Problem to work on - Exact copy, pictures excluded: the lines from the one containing "L103F with target K124 and T154 through F157." to the end of the listing.

Records provided -

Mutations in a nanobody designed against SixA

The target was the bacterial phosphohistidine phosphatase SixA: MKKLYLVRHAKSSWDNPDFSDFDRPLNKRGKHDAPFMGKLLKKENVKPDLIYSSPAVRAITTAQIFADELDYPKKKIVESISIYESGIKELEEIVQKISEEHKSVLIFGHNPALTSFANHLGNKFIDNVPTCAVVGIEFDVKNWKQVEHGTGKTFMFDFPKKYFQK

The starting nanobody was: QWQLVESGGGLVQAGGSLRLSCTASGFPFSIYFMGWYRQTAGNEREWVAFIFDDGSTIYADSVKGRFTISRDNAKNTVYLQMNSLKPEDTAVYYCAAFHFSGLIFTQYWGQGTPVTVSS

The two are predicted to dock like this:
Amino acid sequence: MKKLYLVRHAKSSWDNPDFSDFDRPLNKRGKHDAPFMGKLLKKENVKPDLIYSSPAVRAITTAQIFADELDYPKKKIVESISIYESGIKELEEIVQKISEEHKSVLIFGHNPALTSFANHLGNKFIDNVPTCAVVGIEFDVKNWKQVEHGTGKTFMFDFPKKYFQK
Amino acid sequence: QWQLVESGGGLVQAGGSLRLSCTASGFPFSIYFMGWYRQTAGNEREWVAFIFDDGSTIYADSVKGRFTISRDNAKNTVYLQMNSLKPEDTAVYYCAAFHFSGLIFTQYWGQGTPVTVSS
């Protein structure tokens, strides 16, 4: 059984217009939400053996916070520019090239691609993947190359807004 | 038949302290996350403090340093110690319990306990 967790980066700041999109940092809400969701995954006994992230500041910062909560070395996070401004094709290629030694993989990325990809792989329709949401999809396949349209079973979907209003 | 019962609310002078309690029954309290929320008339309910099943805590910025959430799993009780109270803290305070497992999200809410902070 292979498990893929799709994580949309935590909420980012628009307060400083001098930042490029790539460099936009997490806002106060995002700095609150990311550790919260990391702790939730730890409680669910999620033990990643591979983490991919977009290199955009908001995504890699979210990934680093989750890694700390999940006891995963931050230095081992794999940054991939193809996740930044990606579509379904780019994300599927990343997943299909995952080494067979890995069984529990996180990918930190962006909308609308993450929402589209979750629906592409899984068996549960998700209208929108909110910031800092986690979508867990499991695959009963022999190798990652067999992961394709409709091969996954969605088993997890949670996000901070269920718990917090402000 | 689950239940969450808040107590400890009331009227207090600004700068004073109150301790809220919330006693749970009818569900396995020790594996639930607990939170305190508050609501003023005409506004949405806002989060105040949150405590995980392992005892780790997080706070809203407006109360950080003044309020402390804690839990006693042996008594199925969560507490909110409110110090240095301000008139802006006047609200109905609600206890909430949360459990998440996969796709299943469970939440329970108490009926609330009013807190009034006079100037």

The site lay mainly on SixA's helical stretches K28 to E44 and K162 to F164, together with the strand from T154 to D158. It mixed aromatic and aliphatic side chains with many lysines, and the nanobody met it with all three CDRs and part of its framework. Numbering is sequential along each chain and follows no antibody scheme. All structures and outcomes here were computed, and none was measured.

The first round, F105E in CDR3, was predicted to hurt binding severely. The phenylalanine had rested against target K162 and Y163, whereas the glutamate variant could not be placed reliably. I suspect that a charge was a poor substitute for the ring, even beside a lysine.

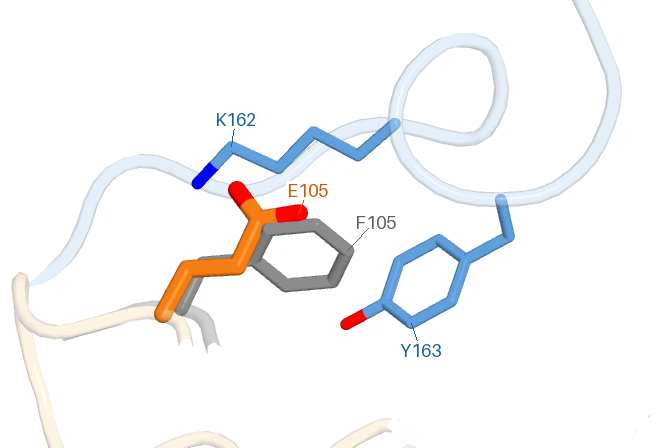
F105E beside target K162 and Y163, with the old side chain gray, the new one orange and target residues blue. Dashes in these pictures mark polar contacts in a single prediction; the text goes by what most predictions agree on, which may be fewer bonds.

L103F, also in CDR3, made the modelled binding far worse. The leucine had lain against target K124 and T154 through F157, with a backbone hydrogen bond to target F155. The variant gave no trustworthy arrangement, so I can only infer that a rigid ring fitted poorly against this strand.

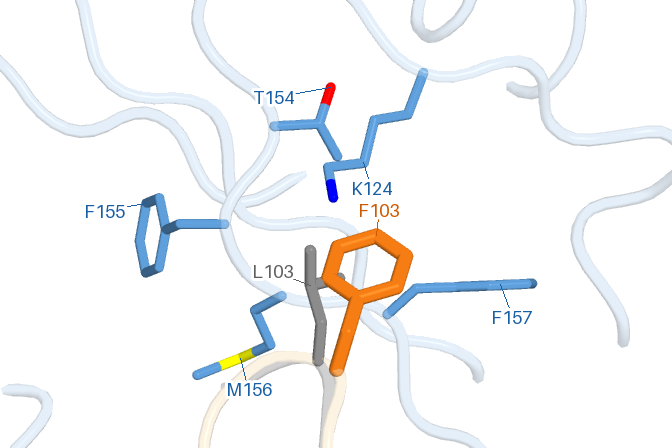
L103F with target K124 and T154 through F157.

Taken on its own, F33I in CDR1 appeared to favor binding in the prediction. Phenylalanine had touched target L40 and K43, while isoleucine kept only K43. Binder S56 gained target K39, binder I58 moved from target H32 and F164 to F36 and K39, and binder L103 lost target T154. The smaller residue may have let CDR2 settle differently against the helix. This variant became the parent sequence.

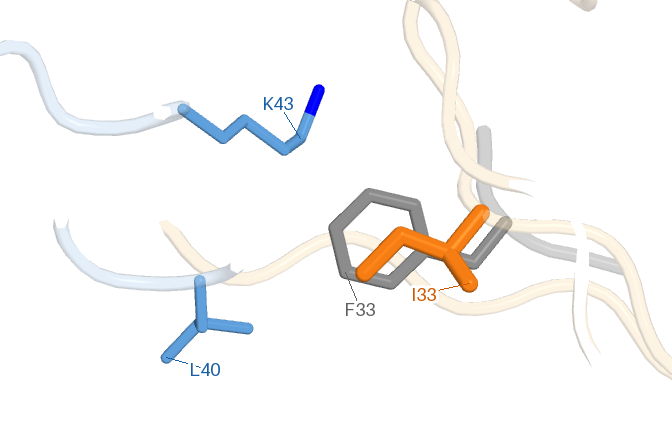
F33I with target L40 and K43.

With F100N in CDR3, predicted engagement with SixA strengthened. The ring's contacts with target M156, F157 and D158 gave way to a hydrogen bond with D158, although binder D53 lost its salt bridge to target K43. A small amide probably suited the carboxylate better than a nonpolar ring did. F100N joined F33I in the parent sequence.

Answer for this exercise -
L103F with target K124 and T154 through F157.

Taken on its own, F33I in CDR1 appeared to favor binding in the prediction. Phenylalanine had touched target L40 and K43, while isoleucine kept only K43. Binder S56 gained target K39, binder I58 moved from target H32 and F164 to F36 and K39, and binder L103 lost target T154. The smaller residue may have let CDR2 settle differently against the helix. This variant became the parent sequence.

F33I with target L40 and K43.

With F100N in CDR3, predicted engagement with SixA strengthened. The ring's contacts with target M156, F157 and D158 gave way to a hydrogen bond with D158, although binder D53 lost its salt bridge to target K43. A small amide probably suited the carboxylate better than a nonpolar ring did. F100N joined F33I in the parent sequence.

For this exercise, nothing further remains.